## RECORDS FOR PROCESSING

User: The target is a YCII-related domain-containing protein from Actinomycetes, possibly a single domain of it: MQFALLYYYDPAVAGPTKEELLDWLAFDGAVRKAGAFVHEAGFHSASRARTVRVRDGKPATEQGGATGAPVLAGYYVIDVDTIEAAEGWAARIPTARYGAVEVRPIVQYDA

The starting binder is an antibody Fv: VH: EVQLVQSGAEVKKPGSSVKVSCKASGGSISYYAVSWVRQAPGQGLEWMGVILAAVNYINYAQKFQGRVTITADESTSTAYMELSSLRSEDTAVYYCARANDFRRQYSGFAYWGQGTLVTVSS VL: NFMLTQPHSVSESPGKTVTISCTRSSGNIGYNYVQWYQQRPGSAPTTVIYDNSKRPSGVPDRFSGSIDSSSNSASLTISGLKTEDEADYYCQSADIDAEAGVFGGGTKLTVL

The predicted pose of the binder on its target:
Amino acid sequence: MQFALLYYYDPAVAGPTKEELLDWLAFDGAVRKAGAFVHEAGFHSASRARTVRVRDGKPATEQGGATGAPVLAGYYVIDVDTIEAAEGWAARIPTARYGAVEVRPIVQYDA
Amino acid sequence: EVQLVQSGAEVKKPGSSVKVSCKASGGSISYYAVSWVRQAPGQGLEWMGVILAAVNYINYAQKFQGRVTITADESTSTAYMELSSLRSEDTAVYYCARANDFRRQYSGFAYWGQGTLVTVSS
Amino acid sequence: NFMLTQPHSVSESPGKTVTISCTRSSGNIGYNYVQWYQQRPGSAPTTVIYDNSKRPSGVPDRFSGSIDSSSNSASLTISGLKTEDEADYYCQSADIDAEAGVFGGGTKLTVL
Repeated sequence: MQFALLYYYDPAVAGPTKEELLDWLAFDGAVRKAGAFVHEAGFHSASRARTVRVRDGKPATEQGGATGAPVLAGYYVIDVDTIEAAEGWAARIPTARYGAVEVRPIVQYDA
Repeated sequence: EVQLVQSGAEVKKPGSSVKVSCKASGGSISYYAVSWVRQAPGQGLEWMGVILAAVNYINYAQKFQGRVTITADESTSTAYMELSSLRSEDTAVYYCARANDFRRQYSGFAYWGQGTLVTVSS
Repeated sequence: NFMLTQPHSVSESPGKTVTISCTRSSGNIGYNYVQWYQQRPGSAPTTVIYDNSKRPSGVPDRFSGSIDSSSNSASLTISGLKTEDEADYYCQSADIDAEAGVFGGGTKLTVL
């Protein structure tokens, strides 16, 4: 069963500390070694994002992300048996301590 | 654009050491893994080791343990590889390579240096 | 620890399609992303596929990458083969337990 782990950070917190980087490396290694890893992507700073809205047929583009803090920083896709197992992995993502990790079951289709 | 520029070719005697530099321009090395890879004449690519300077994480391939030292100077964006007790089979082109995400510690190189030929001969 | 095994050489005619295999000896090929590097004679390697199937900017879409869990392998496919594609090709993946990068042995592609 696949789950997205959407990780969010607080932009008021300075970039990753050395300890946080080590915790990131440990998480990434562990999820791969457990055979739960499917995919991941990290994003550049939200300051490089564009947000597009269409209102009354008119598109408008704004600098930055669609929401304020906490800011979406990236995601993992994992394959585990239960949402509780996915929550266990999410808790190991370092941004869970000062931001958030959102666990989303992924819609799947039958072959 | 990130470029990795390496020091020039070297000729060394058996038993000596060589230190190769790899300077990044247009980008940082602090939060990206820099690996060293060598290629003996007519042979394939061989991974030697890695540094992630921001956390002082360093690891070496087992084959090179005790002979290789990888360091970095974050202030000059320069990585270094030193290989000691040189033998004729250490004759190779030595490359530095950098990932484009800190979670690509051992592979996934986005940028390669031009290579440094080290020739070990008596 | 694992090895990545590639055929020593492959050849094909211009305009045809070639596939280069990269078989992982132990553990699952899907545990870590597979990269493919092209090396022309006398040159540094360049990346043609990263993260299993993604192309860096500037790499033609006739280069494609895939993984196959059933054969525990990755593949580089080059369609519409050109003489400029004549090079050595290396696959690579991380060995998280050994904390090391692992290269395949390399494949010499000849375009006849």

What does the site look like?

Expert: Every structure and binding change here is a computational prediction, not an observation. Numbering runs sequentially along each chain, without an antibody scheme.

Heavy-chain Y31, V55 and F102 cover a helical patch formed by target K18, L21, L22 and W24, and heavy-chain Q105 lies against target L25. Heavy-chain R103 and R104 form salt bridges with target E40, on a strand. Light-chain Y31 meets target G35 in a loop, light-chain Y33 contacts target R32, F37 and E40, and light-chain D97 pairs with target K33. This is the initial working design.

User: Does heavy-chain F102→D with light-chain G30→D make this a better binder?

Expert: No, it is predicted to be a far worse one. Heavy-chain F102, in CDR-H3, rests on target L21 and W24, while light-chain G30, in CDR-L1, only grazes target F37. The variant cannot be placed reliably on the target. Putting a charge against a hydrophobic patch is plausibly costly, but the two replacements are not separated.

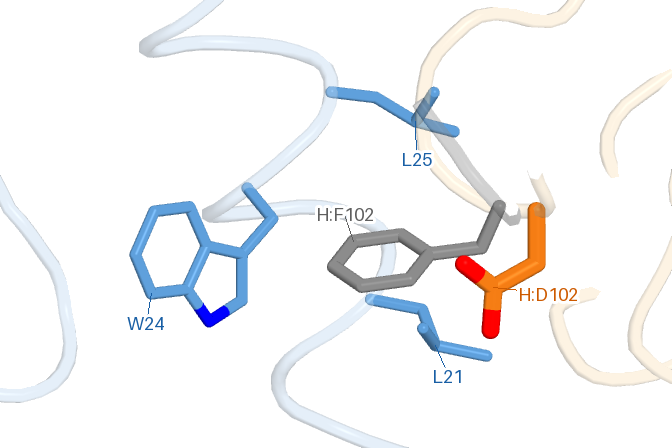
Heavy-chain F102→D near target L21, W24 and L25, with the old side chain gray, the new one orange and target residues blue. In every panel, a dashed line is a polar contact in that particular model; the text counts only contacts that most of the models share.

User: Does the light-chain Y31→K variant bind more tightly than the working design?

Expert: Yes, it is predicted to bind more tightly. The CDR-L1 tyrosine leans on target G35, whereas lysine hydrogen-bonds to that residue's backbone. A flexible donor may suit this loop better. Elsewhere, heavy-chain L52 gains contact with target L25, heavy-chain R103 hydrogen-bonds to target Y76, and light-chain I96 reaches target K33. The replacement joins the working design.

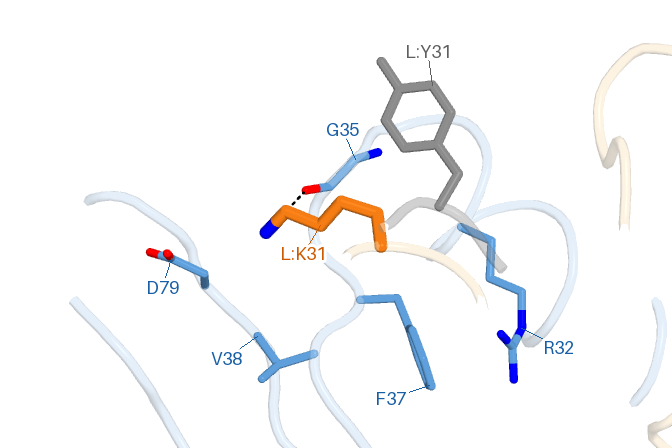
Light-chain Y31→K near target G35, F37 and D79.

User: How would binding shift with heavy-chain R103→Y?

==

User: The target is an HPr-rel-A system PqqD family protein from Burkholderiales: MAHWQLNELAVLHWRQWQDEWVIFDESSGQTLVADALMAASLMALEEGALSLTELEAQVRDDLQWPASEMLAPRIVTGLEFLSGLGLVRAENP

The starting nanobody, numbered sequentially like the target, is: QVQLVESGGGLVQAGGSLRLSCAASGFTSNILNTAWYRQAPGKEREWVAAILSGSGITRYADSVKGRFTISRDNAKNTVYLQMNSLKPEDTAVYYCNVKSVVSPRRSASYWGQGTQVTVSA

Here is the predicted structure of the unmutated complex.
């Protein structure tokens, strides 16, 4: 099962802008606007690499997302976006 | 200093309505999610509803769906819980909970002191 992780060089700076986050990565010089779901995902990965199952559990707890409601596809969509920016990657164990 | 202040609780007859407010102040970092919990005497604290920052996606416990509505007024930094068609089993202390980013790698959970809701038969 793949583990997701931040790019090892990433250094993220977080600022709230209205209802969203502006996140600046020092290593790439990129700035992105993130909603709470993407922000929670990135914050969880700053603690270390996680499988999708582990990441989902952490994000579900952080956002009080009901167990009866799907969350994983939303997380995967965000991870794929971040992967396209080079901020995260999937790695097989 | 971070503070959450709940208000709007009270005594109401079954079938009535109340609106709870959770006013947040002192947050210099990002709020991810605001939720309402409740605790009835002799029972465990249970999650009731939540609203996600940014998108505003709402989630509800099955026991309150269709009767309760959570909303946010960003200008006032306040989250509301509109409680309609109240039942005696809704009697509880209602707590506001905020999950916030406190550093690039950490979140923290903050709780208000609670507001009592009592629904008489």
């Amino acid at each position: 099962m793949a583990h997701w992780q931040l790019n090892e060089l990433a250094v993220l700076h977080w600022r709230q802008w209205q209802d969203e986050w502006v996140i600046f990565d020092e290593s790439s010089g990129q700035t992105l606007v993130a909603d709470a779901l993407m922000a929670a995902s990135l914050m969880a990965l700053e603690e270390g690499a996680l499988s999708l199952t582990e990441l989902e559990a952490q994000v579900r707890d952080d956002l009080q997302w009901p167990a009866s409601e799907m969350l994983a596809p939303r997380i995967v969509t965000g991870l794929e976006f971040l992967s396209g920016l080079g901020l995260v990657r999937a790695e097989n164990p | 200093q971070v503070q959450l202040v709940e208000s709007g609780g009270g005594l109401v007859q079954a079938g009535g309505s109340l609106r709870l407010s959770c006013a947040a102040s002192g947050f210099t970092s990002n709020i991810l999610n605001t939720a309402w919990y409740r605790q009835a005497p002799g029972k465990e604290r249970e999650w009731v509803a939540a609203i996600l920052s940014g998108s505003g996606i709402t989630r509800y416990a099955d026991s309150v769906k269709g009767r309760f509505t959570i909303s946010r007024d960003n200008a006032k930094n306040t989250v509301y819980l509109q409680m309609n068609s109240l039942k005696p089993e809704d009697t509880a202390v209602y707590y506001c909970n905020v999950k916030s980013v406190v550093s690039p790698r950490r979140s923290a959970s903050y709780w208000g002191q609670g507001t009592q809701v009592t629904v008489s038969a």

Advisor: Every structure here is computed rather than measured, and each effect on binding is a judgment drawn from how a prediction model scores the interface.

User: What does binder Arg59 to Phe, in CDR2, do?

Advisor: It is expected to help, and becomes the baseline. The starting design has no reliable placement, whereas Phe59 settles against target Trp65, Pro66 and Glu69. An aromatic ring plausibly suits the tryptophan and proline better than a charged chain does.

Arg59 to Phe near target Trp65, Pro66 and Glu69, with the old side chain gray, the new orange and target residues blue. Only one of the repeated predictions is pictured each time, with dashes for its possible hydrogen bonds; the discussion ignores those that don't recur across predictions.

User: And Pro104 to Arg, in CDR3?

## TASK GOAL
Please transcribe exactly the lines above from the line that has "Heavy-chain F102→D near" up to and including the line that has "User: Does the"; no other line belongs in the answer.

## ANSWER TO THE EXERCISE
Heavy-chain F102→D near target L21, W24 and L25, with the old side chain gray, the new one orange and target residues blue. In every panel, a dashed line is a polar contact in that particular model; the text counts only contacts that most of the models share.

User: Does the light-chain Y31→K variant bind more tightly than the working design?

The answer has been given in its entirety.